For a moment, I’d like to step back and address the divisions inflicted easily amongst mixed-black people by black people. For example, a good amount of black people have disputed whether Barack Obama is really “our first black president.” Obama is indubitably, both black and white. For that reason, there is dispute as to if he is “inherently” the first black president. Nonetheless, he has made it evident what he chooses to identify as racially, African-American (checked on his 2010 census questionnaire).  In turn, his choice translates to his generally accepted title as the first black president. He identifies himself with the African-American community. One reason being that he contrasts most with previous presidents simply because he is both black and white. Society often tries and succeeds to issue scripts of identity. However, Obama is an example of exercising the right to choose. He identifies himself as racially black, and this has been inevitably influenced by how he has been treated in his experience and viewed in society. 

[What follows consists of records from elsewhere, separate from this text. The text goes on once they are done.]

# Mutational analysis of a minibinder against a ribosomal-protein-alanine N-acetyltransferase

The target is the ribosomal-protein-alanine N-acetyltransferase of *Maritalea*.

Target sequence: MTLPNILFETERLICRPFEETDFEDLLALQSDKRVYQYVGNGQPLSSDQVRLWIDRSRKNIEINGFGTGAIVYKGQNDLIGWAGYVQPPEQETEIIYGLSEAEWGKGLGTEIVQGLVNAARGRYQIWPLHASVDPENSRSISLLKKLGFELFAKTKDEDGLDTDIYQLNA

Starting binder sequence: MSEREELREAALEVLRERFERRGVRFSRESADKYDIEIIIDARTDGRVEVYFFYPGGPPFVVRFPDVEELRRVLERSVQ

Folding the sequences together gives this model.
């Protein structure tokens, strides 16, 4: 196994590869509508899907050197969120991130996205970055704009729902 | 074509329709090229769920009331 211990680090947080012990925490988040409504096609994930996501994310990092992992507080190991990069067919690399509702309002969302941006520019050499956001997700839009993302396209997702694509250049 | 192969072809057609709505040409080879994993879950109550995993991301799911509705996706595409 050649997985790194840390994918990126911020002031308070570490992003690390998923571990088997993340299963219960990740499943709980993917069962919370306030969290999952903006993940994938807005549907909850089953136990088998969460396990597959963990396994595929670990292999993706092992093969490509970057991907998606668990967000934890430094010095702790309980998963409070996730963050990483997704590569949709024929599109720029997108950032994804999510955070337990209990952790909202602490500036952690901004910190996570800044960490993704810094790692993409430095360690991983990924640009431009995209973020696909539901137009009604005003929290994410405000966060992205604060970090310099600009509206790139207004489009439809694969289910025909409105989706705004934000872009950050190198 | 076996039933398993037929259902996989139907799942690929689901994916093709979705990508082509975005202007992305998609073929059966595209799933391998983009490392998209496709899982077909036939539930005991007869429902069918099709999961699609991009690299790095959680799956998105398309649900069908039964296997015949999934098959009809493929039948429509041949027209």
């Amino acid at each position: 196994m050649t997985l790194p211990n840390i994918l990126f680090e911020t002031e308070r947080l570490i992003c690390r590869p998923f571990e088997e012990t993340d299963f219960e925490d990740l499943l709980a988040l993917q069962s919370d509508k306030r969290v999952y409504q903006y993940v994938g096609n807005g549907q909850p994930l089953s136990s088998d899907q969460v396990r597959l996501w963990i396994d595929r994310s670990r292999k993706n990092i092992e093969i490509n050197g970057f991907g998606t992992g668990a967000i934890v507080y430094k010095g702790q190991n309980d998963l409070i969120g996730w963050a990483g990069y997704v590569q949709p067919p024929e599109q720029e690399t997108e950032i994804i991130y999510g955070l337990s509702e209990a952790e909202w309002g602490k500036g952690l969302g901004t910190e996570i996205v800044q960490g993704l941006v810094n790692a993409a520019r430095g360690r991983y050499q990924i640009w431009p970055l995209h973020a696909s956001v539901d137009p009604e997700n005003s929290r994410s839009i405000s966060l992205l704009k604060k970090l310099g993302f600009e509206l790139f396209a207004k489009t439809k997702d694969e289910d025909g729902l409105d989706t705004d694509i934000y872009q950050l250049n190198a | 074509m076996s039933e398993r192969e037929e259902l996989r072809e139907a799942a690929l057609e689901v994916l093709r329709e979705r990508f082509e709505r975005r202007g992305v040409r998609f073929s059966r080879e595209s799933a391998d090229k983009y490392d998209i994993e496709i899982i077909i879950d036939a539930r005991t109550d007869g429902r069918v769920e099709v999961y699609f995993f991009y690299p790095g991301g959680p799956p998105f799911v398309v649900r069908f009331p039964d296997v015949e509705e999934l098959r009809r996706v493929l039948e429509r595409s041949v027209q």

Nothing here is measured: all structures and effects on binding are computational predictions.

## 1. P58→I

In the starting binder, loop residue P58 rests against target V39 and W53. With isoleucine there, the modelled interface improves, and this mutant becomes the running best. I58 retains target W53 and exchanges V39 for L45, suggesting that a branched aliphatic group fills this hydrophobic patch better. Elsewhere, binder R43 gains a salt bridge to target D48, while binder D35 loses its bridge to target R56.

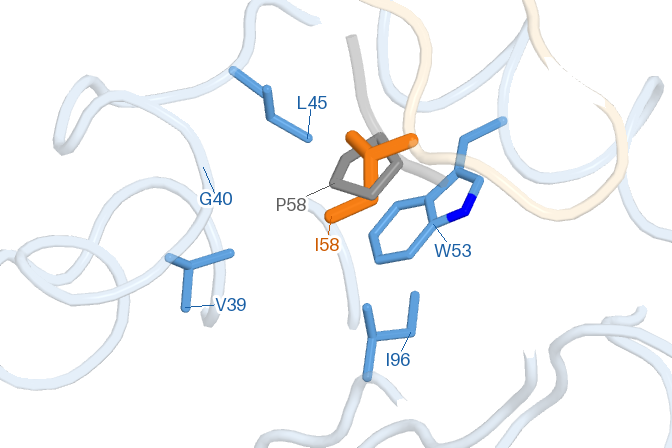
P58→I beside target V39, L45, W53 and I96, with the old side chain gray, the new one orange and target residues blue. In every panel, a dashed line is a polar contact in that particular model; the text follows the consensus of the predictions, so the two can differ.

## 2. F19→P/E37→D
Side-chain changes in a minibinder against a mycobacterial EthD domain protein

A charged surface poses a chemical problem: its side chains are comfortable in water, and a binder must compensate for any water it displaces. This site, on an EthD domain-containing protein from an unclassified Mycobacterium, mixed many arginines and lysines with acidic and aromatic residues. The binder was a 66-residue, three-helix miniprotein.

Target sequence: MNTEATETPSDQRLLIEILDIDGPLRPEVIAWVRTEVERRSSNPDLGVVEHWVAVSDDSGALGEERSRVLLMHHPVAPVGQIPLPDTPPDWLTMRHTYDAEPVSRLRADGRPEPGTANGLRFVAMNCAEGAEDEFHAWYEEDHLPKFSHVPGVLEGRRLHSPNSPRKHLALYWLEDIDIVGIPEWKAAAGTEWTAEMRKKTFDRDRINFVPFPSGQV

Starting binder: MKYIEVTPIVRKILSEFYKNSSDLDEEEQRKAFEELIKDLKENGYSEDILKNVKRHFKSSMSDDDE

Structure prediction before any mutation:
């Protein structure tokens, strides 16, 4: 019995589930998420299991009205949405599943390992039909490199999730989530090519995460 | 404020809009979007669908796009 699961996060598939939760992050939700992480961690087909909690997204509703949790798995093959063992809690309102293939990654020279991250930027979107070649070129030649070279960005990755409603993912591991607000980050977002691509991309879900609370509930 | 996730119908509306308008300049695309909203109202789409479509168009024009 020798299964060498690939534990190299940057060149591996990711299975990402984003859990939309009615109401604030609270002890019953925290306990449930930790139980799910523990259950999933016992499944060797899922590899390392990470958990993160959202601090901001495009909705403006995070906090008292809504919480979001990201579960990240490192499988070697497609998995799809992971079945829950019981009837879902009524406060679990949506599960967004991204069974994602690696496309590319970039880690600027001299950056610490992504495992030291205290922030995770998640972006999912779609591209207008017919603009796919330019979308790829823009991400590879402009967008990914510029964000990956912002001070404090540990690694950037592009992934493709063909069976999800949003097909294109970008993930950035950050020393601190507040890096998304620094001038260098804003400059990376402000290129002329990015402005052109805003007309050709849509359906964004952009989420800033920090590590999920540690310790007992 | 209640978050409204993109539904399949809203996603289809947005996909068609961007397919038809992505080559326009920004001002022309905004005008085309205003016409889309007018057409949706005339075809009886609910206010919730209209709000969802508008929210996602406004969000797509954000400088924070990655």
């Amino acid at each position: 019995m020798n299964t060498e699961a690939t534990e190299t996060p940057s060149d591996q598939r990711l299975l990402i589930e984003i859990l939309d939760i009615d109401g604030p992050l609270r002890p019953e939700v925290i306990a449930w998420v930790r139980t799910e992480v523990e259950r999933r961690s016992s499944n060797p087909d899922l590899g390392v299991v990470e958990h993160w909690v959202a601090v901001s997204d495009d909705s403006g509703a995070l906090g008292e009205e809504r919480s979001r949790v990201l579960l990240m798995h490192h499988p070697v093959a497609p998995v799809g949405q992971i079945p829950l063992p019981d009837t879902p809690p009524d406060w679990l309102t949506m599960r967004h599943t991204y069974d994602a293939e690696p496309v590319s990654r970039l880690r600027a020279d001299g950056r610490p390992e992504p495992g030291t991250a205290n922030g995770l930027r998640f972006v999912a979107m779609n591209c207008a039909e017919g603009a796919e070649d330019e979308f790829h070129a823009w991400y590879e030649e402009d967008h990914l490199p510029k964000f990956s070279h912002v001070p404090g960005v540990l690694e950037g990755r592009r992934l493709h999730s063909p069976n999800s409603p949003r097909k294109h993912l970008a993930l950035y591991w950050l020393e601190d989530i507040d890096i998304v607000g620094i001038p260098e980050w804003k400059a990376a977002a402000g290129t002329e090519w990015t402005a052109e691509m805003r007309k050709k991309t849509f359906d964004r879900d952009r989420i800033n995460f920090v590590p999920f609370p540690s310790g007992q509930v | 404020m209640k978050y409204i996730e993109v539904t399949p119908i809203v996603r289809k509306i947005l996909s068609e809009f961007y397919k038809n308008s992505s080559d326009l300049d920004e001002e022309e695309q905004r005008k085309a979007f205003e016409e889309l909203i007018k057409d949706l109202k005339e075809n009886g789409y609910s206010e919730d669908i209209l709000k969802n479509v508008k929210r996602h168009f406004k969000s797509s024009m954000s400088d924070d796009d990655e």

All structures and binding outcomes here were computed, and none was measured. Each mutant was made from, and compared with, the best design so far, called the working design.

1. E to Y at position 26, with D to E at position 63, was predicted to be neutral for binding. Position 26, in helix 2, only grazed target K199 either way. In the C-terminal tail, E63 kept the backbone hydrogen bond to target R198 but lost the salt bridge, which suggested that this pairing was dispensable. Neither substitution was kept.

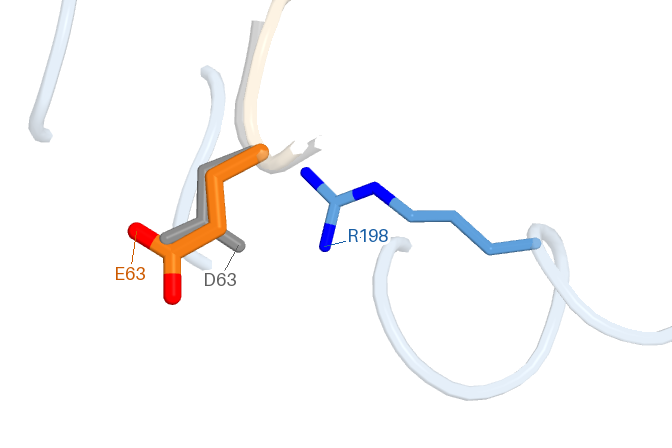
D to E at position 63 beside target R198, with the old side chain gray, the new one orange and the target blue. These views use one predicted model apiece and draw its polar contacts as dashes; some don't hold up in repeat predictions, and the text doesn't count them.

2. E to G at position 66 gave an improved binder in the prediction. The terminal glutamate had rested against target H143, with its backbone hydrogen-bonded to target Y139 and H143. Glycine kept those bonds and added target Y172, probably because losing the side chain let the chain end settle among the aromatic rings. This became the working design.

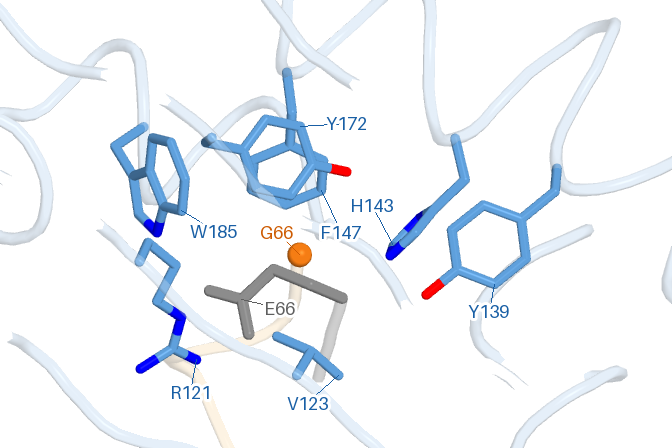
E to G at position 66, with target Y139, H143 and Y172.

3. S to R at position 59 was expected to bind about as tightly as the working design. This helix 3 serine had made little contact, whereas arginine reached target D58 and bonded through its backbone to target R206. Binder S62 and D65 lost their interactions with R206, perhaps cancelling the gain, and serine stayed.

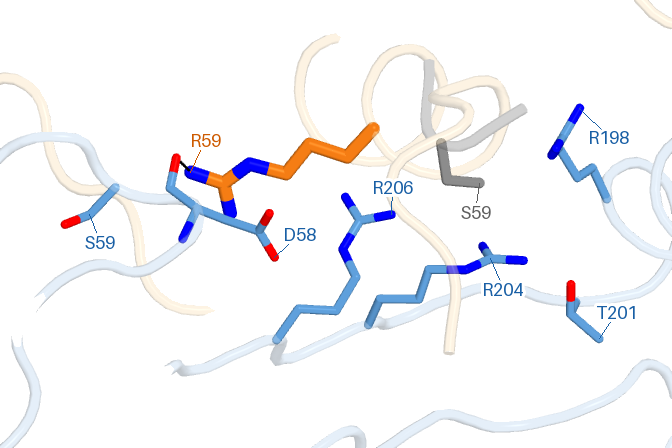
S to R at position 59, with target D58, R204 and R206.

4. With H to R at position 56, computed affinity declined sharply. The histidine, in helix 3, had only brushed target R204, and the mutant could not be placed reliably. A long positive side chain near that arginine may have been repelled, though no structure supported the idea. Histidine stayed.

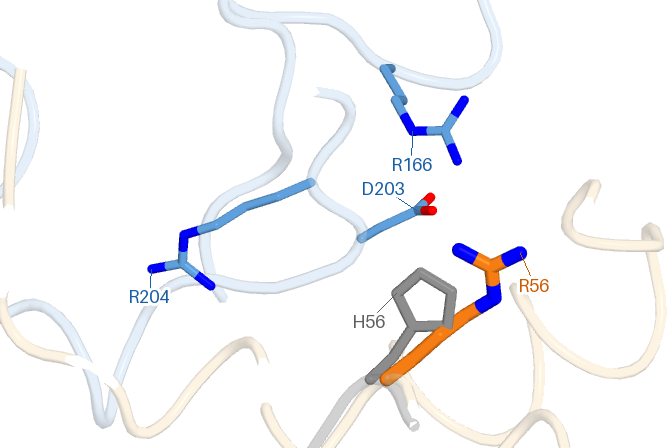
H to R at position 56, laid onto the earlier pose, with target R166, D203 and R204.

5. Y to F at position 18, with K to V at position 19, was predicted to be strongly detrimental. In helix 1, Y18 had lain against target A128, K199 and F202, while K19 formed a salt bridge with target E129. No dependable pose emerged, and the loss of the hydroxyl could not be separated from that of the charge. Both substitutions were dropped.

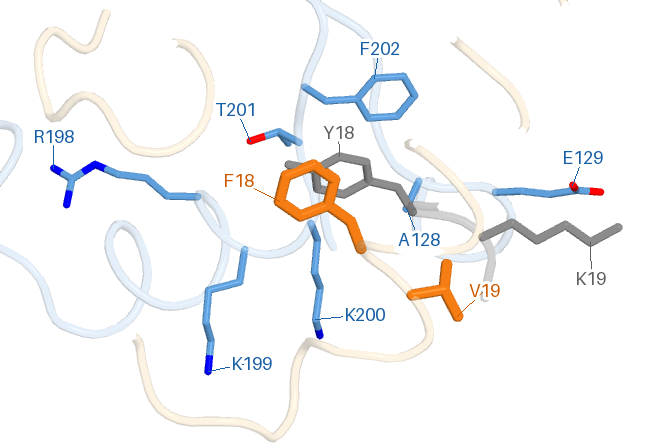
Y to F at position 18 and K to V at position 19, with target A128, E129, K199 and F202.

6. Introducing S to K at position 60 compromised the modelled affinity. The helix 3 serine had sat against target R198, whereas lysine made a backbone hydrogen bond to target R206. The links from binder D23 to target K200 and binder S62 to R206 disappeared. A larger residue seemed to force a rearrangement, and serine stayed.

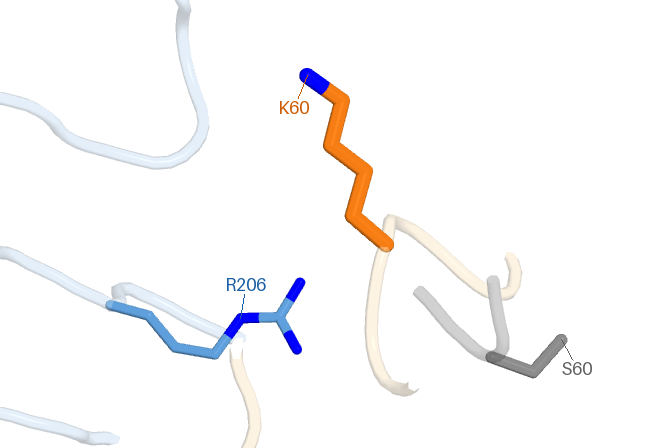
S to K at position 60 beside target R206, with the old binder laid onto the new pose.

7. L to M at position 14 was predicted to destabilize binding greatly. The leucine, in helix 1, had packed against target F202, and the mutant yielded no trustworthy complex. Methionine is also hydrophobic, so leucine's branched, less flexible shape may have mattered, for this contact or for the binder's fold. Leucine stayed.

It is safe to say that the president and I might have something in common: we both have struggled with the same ideas about multiculturalism. He has demonstrated his right to identify himself, regardless of the scripts, or outlines provided by the identity imposed by society. However, Obama and I have come to different conclusions. I too exercise my right to decide, but I decide to identify as both; I live within both cultures throughout my daily life. I practice each of the traditions introduced by my Filipina Nanay (mother in Tagalog) and my African very-American father. Sometimes I take out an hour on Sundays to bond with my rosary: which dates back to the specific times on Sundays in which I sat in my mom’s room and said my Hail Marys in unison with my many aunts, uncles, and cousins overseas who were a whole twelve hours ahead. On the other hand, I carry on the bits of slang, the gestures my friends and I make when we talk to each other, and the “Uniondale swag” or way in which we dress, all from where I grew up, a black community.

The people within the cultures of which I share “parts” seem unable to decide whether they’d like to welcome me in as one of them; that is, they cannot decide where the line should be drawn. However, that line is somewhat imaginary. It is drawn in a different position for everyone—or sometimes, not drawn at all. The line, when drawn, has a role in creating a division that determines a sufficient aspect, a considerable part that represents a whole culture (whether it be through appearance, practices, language, and etc.). But, I am multiracial and multicultural: Filipino and African-American. I am not half and half, but whole and whole. My identity is not mutually exclusive.